Action item: Write out the entries below exactly, from the first line to the one with "A loop lysine, held", both ends included.

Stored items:
╔══

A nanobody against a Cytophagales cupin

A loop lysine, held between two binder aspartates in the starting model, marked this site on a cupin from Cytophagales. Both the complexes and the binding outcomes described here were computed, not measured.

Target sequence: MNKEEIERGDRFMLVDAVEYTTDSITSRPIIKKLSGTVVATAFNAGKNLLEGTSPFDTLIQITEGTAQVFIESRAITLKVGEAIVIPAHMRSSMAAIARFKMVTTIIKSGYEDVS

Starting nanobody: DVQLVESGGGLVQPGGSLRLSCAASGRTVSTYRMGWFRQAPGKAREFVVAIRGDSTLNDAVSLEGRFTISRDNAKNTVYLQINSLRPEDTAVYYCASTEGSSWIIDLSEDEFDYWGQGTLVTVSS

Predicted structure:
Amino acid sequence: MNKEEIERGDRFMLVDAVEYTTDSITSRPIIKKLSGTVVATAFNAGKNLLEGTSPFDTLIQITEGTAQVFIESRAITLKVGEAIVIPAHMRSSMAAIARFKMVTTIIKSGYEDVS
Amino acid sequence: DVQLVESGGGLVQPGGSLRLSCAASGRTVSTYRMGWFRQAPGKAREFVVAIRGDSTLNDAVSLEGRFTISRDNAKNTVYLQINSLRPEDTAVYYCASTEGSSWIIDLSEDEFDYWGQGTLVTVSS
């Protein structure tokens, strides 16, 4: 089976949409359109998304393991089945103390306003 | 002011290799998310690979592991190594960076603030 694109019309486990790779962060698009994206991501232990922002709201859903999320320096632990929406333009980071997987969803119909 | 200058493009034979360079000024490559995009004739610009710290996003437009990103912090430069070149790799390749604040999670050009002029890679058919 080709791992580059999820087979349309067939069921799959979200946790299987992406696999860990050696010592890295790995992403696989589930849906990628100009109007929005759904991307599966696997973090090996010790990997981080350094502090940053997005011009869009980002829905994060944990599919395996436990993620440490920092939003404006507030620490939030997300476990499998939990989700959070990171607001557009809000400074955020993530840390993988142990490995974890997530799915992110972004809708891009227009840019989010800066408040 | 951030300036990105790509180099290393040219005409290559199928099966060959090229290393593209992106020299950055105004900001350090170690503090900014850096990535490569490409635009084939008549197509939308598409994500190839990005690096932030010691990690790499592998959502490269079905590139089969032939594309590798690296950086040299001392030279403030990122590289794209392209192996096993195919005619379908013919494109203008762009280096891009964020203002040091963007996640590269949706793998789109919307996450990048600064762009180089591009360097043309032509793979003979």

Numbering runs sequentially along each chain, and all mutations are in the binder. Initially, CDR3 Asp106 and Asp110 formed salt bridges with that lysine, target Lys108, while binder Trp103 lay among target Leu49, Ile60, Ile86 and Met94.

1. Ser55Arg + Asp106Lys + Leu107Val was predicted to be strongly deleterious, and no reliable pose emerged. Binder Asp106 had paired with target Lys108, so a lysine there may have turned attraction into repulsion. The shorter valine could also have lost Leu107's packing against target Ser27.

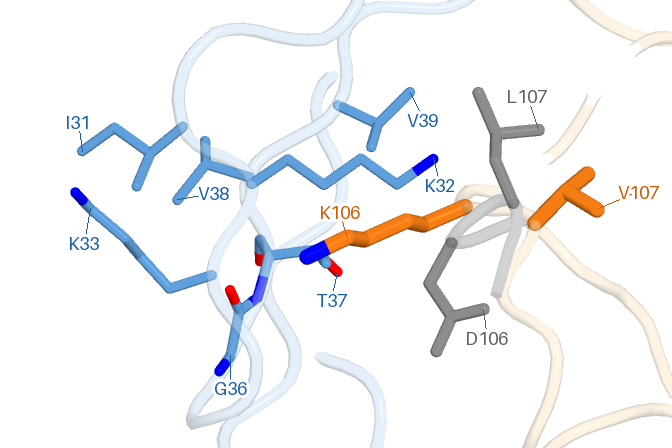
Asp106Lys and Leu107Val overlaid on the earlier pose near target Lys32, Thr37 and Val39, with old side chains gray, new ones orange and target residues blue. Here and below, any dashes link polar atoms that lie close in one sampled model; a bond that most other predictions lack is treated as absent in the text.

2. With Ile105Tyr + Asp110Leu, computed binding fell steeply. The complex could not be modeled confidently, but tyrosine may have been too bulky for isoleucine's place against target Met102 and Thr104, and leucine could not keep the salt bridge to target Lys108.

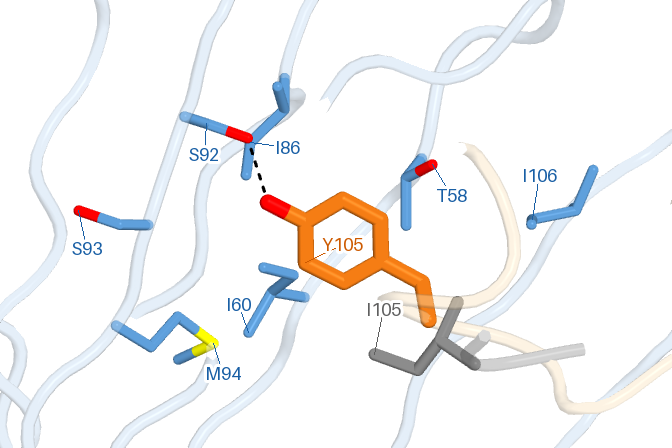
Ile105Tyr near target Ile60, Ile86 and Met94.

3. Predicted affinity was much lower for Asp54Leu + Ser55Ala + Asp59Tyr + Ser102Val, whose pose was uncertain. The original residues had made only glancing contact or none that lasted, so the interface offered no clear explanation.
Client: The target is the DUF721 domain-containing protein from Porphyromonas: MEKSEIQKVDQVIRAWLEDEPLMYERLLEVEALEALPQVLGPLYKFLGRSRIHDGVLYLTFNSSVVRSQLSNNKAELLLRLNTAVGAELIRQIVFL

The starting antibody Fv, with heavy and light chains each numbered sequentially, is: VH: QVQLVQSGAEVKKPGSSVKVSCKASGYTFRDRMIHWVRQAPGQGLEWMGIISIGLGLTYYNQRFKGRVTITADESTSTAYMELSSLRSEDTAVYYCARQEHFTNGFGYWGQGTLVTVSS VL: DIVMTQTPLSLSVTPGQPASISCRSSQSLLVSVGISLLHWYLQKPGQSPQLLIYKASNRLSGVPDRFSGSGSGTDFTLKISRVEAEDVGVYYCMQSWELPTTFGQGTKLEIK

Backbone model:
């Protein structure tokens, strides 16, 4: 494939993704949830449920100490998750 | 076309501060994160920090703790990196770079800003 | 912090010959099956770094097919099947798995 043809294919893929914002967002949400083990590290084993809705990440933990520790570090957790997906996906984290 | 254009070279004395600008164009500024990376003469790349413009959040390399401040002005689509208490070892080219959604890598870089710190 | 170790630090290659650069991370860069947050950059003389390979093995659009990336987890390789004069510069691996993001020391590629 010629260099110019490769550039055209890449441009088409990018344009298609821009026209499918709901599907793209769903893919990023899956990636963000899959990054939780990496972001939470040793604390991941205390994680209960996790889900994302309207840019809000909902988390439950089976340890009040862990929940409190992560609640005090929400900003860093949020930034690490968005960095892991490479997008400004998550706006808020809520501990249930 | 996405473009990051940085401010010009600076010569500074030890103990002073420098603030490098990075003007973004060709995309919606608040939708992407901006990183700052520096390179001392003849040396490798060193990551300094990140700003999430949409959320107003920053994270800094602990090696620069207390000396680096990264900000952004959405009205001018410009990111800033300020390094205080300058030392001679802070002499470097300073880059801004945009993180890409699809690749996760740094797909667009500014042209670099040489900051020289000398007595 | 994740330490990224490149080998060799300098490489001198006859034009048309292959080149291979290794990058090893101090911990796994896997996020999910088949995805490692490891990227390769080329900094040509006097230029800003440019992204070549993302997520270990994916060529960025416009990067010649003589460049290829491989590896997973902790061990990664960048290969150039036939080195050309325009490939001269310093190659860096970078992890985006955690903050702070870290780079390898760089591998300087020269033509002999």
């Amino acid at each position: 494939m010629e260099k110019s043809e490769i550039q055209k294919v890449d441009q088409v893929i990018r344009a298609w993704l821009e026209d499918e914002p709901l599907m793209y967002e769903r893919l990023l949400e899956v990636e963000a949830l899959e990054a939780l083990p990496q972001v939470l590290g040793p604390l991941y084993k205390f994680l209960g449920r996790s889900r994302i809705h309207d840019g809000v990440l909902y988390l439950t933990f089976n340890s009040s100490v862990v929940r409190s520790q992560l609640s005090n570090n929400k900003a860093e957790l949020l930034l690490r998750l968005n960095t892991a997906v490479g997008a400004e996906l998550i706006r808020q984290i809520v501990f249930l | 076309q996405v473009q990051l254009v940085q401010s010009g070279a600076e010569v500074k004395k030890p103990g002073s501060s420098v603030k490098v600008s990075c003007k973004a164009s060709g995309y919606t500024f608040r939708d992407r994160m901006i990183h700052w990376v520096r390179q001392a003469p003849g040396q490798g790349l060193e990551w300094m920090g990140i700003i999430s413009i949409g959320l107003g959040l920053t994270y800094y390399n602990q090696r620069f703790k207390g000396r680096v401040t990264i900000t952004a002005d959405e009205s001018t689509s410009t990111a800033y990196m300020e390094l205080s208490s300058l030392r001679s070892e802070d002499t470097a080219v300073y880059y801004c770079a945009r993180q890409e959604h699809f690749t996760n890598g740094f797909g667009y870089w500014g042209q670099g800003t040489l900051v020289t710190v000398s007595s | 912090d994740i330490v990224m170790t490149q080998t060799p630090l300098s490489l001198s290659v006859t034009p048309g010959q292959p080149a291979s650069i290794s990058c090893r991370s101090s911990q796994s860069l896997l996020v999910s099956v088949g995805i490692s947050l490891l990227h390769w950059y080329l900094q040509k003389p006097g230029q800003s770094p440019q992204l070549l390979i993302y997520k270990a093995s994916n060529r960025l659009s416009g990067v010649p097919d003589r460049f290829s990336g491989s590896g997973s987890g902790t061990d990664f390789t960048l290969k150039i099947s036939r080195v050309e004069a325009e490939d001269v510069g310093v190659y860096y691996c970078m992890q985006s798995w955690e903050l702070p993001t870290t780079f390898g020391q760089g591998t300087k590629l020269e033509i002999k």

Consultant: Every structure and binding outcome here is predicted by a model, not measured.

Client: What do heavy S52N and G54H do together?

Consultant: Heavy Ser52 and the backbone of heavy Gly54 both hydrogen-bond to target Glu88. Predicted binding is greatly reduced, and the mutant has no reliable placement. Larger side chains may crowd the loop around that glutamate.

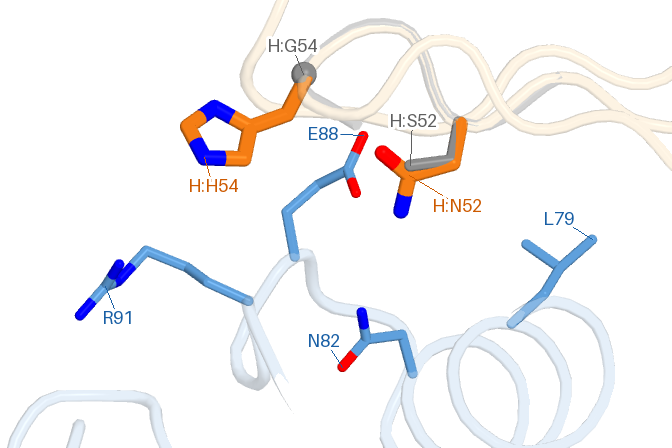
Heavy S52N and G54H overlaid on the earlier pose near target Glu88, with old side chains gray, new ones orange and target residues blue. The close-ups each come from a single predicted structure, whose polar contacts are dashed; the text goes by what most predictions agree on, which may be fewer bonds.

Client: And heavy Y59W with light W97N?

╚══

Exercise output:
A nanobody against a Cytophagales cupin

A loop lysine, held between two binder aspartates in the starting model, marked this site on a cupin from Cytophagales. Both the complexes and the binding outcomes described here were computed, not measured.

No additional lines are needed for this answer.